The FDA intends to improve the transparency, predictability, and consistency of its scientific evaluations and regulatory actions to protect consumers against unsafe dietary supplements and dietary supplements making unauthorized, false, or misleading claims.
FDA will continue to protect consumers by pursuing products that violate the law
The agency will continue its ongoing efforts of monitoring and evaluating product safety, ingredient safety, and product labeling, as well as ensuring product quality.
In the first initiative, a regulatory strategy, FDA will work collaboratively with its Federal and other partners to improve the evidentiary base FDA uses to make safety and enforcement decisions about dietary ingredients and dietary supplements.
FDA will also implement a transparent, systematic, and predictable process to evaluate safety concerns about dietary ingredients and dietary supplements.

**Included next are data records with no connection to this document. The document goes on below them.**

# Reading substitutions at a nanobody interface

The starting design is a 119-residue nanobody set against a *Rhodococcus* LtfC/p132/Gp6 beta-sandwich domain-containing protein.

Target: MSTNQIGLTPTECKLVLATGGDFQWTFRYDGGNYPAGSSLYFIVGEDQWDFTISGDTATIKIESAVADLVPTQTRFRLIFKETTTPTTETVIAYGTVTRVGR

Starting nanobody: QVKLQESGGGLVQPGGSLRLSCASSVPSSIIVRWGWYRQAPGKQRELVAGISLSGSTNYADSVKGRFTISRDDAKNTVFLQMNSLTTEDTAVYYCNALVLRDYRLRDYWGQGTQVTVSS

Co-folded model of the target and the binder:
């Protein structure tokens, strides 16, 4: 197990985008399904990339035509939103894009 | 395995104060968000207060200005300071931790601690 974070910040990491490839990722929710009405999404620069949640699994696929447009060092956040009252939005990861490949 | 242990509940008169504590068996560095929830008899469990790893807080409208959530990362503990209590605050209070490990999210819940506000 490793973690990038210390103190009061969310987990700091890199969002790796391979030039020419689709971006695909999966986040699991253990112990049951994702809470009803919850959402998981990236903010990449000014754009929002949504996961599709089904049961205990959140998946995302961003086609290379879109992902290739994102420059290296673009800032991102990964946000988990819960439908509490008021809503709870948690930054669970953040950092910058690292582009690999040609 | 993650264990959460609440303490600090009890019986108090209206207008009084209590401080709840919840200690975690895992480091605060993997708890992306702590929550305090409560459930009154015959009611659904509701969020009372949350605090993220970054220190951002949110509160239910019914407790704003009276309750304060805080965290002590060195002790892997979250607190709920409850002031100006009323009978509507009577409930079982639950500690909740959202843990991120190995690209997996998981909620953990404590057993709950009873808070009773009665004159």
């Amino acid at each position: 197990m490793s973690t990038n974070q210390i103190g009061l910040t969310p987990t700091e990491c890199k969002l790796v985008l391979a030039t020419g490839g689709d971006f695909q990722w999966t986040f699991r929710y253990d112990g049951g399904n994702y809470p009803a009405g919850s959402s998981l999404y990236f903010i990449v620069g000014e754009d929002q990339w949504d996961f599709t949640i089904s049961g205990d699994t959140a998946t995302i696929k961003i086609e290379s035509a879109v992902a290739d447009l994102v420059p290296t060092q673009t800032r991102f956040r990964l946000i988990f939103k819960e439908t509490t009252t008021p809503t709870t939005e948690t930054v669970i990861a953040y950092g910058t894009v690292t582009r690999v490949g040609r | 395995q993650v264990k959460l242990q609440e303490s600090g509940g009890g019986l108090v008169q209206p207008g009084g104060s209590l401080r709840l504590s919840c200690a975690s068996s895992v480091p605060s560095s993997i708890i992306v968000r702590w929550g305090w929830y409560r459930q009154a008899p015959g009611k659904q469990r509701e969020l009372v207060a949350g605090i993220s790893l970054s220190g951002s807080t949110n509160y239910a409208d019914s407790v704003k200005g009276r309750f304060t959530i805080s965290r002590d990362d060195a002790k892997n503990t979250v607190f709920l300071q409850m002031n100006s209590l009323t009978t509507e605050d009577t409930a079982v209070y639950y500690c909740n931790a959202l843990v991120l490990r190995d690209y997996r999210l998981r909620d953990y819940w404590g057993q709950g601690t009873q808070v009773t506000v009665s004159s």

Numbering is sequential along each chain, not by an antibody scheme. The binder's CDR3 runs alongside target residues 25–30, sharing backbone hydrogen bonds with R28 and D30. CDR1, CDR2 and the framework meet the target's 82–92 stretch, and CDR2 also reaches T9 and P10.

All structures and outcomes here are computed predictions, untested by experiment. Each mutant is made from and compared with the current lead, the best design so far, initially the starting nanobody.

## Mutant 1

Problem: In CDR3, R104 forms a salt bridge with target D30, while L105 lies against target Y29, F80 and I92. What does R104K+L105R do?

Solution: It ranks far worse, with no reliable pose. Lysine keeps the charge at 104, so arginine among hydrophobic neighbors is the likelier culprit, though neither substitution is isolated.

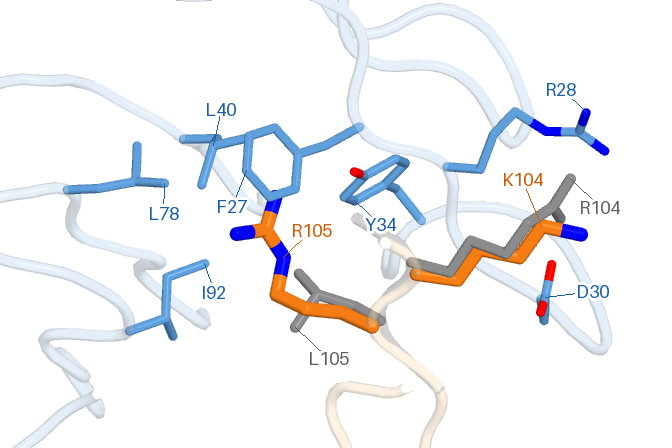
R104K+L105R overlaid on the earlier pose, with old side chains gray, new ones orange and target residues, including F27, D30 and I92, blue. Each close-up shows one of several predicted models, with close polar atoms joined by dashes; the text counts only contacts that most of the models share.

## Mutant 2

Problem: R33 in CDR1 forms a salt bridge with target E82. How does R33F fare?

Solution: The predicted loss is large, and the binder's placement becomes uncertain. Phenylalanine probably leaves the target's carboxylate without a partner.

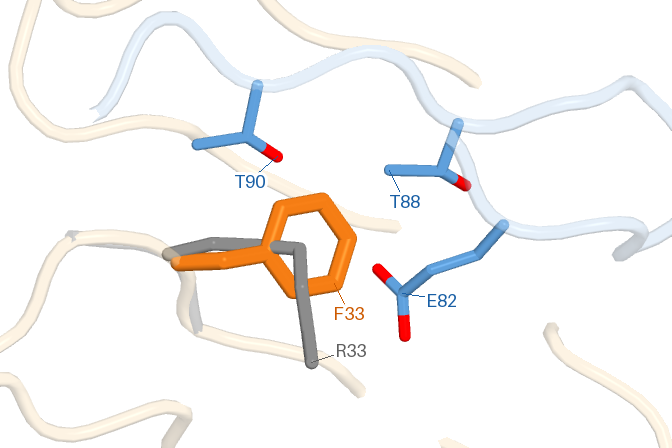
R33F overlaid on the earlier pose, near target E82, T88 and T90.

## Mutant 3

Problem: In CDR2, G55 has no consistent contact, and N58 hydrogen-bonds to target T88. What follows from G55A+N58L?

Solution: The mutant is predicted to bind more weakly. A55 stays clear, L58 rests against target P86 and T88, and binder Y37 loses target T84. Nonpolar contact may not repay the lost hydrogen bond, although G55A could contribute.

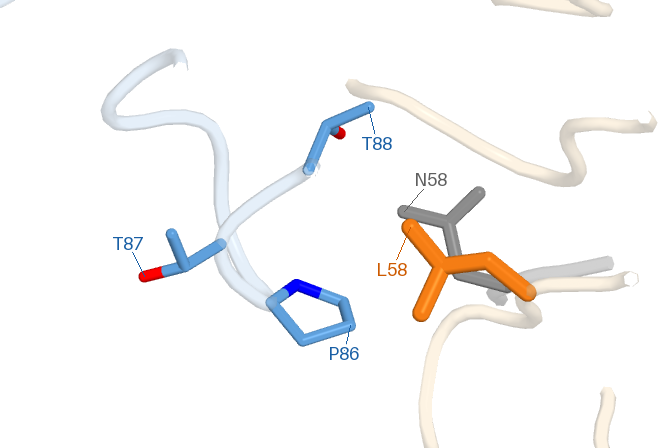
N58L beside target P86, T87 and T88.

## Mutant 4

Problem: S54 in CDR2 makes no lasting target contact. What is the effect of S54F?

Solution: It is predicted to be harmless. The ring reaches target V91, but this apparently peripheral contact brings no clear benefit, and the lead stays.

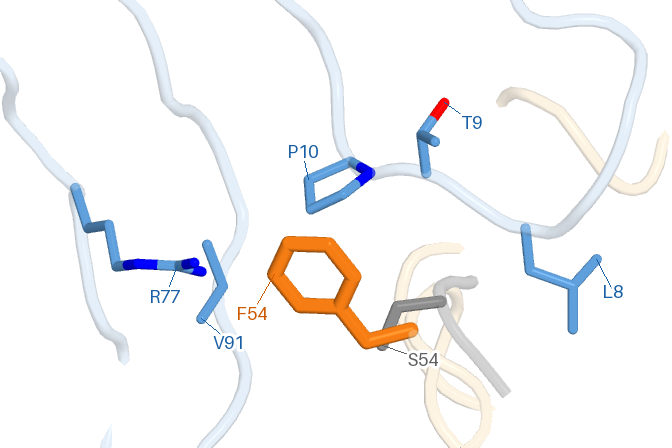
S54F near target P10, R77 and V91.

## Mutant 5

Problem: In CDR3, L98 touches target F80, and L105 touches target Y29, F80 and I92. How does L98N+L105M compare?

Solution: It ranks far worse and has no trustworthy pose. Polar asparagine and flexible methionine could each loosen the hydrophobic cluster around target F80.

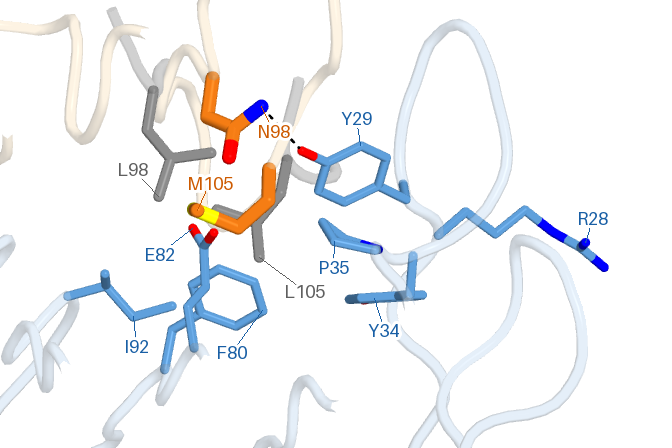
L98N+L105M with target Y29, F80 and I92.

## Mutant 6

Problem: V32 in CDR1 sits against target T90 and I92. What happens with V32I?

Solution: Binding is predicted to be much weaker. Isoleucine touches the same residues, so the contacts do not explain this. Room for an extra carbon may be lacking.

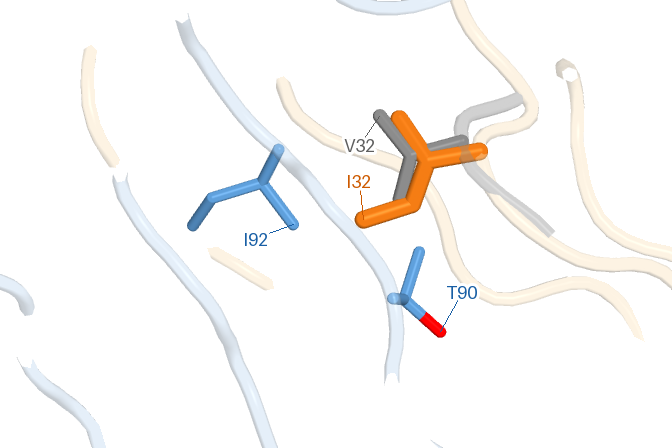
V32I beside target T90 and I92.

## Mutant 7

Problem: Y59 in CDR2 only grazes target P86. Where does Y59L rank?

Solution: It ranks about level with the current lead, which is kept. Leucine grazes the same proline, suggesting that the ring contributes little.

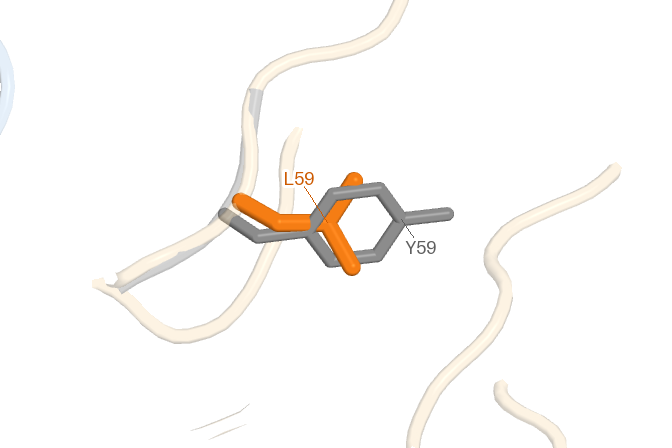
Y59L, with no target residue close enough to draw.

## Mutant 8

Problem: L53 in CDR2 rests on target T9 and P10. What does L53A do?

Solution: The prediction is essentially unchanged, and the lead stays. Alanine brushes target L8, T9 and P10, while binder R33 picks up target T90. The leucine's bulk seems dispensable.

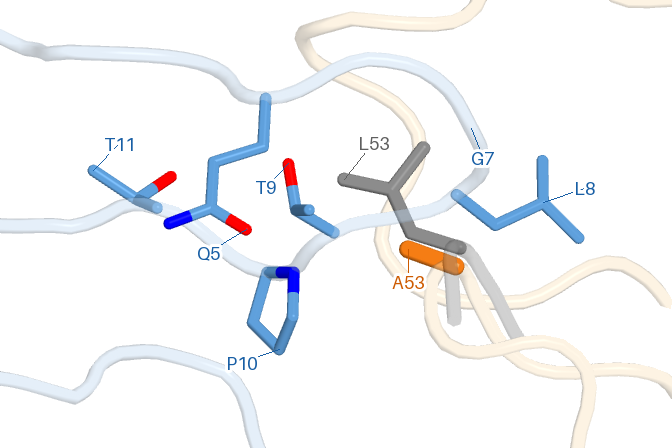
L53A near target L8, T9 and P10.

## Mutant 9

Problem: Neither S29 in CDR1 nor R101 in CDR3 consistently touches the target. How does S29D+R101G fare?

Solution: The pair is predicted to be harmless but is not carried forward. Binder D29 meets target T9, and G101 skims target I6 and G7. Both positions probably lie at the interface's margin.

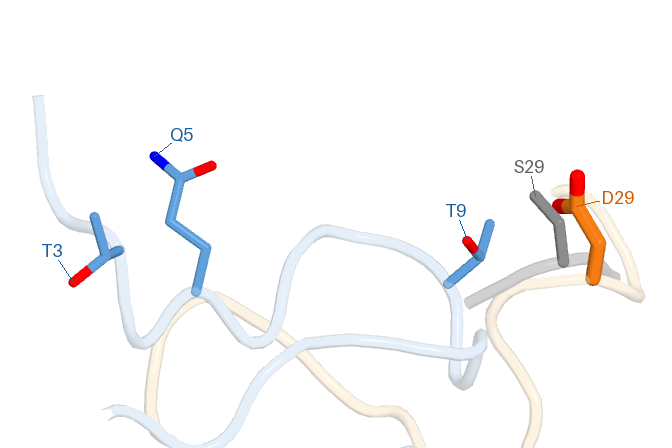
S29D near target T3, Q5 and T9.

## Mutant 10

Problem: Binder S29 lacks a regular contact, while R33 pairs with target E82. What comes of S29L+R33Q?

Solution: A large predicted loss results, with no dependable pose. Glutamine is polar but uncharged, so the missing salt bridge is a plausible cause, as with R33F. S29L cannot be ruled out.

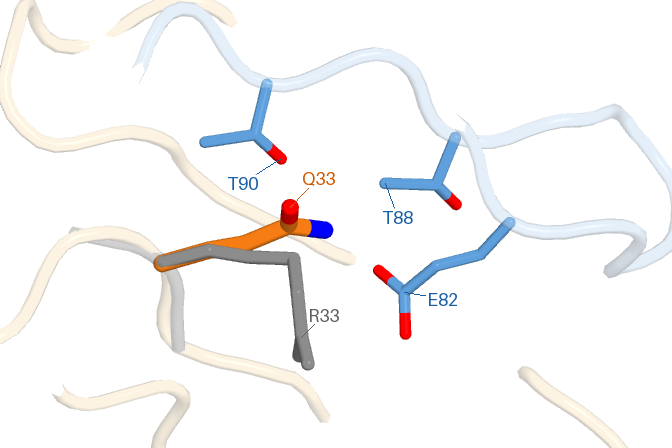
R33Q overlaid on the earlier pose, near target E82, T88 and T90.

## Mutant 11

FDA's regulatory actions will be based on the totality of the scientific evidence available, including the pharmacology of the substance, scientific literature, adverse event reports, and evidence-based reviews.
FDA has announced its second initiative -- a public meeting on November 15, 2004 that is designed to seek public comment on the type, quantity, and quality of evidence manufacturers should provide FDA in a new dietary ingredient notification.
In addition, FDA will thoroughly review comments it receives from the public meeting before implementing any next steps.
The agency is committed to taking action against unsafe products.
Another aspect to the strategy is ensuring product quality.
The third initiative reflects FDA's commitment to fully implement DSHEA by asking for comments on a draft guidance document on the amount, type and quality of evidence a manufacturer should have to substantiate a claim made under 403 (r)(6) of the Federal Food, Drug, and Cosmetic Act (the Act), e.g., a structure function claim.
"The guidance FDA has issued today sends a clear and strong reminder to marketers that claims about the benefits of dietary supplements, wherever they appear, must be truthful and substantiated by high quality scientific evidence," said Federal Trade Commission Chairman, Deborah Platt Majoras.
Dr Crawford commented, "FDA will continue to protect consumers by pursuing products that violate the law".